| What you should do |
What's required is a verbatim printout of all the data.

Records from a collection:
↓↓↓
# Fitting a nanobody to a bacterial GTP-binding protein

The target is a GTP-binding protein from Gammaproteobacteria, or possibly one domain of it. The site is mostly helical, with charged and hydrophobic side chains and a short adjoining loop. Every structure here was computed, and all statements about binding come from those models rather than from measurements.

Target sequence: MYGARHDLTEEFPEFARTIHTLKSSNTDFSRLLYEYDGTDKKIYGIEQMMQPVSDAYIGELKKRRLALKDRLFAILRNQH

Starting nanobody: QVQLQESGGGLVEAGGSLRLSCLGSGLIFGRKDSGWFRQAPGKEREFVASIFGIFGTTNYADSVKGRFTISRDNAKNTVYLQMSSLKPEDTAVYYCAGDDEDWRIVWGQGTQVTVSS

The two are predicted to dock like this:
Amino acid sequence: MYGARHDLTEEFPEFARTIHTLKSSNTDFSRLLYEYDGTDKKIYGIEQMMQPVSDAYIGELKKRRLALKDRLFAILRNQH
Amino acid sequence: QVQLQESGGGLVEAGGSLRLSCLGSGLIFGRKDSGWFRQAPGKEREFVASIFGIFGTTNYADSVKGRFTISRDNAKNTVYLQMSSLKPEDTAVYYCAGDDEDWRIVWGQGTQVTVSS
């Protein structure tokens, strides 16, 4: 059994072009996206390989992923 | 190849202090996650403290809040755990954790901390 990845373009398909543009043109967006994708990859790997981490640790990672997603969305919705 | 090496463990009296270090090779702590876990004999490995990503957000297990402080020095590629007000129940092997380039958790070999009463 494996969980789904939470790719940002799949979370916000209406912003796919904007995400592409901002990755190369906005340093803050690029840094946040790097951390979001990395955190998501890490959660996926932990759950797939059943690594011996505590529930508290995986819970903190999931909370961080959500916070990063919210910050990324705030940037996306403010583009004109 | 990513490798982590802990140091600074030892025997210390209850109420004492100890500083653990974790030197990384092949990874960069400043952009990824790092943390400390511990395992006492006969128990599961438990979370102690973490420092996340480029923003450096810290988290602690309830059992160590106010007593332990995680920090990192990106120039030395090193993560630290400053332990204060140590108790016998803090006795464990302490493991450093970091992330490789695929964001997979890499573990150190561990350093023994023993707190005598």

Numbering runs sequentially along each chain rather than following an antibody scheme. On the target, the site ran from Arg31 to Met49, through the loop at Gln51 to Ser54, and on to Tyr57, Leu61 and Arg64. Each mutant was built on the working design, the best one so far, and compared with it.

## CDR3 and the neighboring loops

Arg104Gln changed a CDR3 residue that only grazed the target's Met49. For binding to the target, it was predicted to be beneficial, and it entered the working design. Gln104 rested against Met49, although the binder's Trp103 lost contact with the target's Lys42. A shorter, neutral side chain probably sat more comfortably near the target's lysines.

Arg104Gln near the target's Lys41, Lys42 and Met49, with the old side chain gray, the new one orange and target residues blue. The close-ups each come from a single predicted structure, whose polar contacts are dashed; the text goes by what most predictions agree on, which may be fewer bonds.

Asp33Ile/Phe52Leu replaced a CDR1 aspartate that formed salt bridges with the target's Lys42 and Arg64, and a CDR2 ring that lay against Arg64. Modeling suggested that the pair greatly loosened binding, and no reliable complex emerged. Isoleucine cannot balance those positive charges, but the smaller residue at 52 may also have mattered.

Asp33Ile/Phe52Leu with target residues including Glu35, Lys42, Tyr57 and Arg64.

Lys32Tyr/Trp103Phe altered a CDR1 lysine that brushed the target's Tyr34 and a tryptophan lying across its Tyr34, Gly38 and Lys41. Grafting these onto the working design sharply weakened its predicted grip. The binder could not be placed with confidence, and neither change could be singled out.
↑↑↑
| Reply |
# Fitting a nanobody to a bacterial GTP-binding protein

The target is a GTP-binding protein from Gammaproteobacteria, or possibly one domain of it. The site is mostly helical, with charged and hydrophobic side chains and a short adjoining loop. Every structure here was computed, and all statements about binding come from those models rather than from measurements.

Target sequence: MYGARHDLTEEFPEFARTIHTLKSSNTDFSRLLYEYDGTDKKIYGIEQMMQPVSDAYIGELKKRRLALKDRLFAILRNQH

Starting nanobody: QVQLQESGGGLVEAGGSLRLSCLGSGLIFGRKDSGWFRQAPGKEREFVASIFGIFGTTNYADSVKGRFTISRDNAKNTVYLQMSSLKPEDTAVYYCAGDDEDWRIVWGQGTQVTVSS

The two are predicted to dock like this:
Amino acid sequence: MYGARHDLTEEFPEFARTIHTLKSSNTDFSRLLYEYDGTDKKIYGIEQMMQPVSDAYIGELKKRRLALKDRLFAILRNQH
Amino acid sequence: QVQLQESGGGLVEAGGSLRLSCLGSGLIFGRKDSGWFRQAPGKEREFVASIFGIFGTTNYADSVKGRFTISRDNAKNTVYLQMSSLKPEDTAVYYCAGDDEDWRIVWGQGTQVTVSS
């Protein structure tokens, strides 16, 4: 059994072009996206390989992923 | 190849202090996650403290809040755990954790901390 990845373009398909543009043109967006994708990859790997981490640790990672997603969305919705 | 090496463990009296270090090779702590876990004999490995990503957000297990402080020095590629007000129940092997380039958790070999009463 494996969980789904939470790719940002799949979370916000209406912003796919904007995400592409901002990755190369906005340093803050690029840094946040790097951390979001990395955190998501890490959660996926932990759950797939059943690594011996505590529930508290995986819970903190999931909370961080959500916070990063919210910050990324705030940037996306403010583009004109 | 990513490798982590802990140091600074030892025997210390209850109420004492100890500083653990974790030197990384092949990874960069400043952009990824790092943390400390511990395992006492006969128990599961438990979370102690973490420092996340480029923003450096810290988290602690309830059992160590106010007593332990995680920090990192990106120039030395090193993560630290400053332990204060140590108790016998803090006795464990302490493991450093970091992330490789695929964001997979890499573990150190561990350093023994023993707190005598």

Numbering runs sequentially along each chain rather than following an antibody scheme. On the target, the site ran from Arg31 to Met49, through the loop at Gln51 to Ser54, and on to Tyr57, Leu61 and Arg64. Each mutant was built on the working design, the best one so far, and compared with it.

## CDR3 and the neighboring loops

Arg104Gln changed a CDR3 residue that only grazed the target's Met49. For binding to the target, it was predicted to be beneficial, and it entered the working design. Gln104 rested against Met49, although the binder's Trp103 lost contact with the target's Lys42. A shorter, neutral side chain probably sat more comfortably near the target's lysines.

Arg104Gln near the target's Lys41, Lys42 and Met49, with the old side chain gray, the new one orange and target residues blue. The close-ups each come from a single predicted structure, whose polar contacts are dashed; the text goes by what most predictions agree on, which may be fewer bonds.

Asp33Ile/Phe52Leu replaced a CDR1 aspartate that formed salt bridges with the target's Lys42 and Arg64, and a CDR2 ring that lay against Arg64. Modeling suggested that the pair greatly loosened binding, and no reliable complex emerged. Isoleucine cannot balance those positive charges, but the smaller residue at 52 may also have mattered.

Asp33Ile/Phe52Leu with target residues including Glu35, Lys42, Tyr57 and Arg64.

Lys32Tyr/Trp103Phe altered a CDR1 lysine that brushed the target's Tyr34 and a tryptophan lying across its Tyr34, Gly38 and Lys41. Grafting these onto the working design sharply weakened its predicted grip. The binder could not be placed with confidence, and neither change could be singled out.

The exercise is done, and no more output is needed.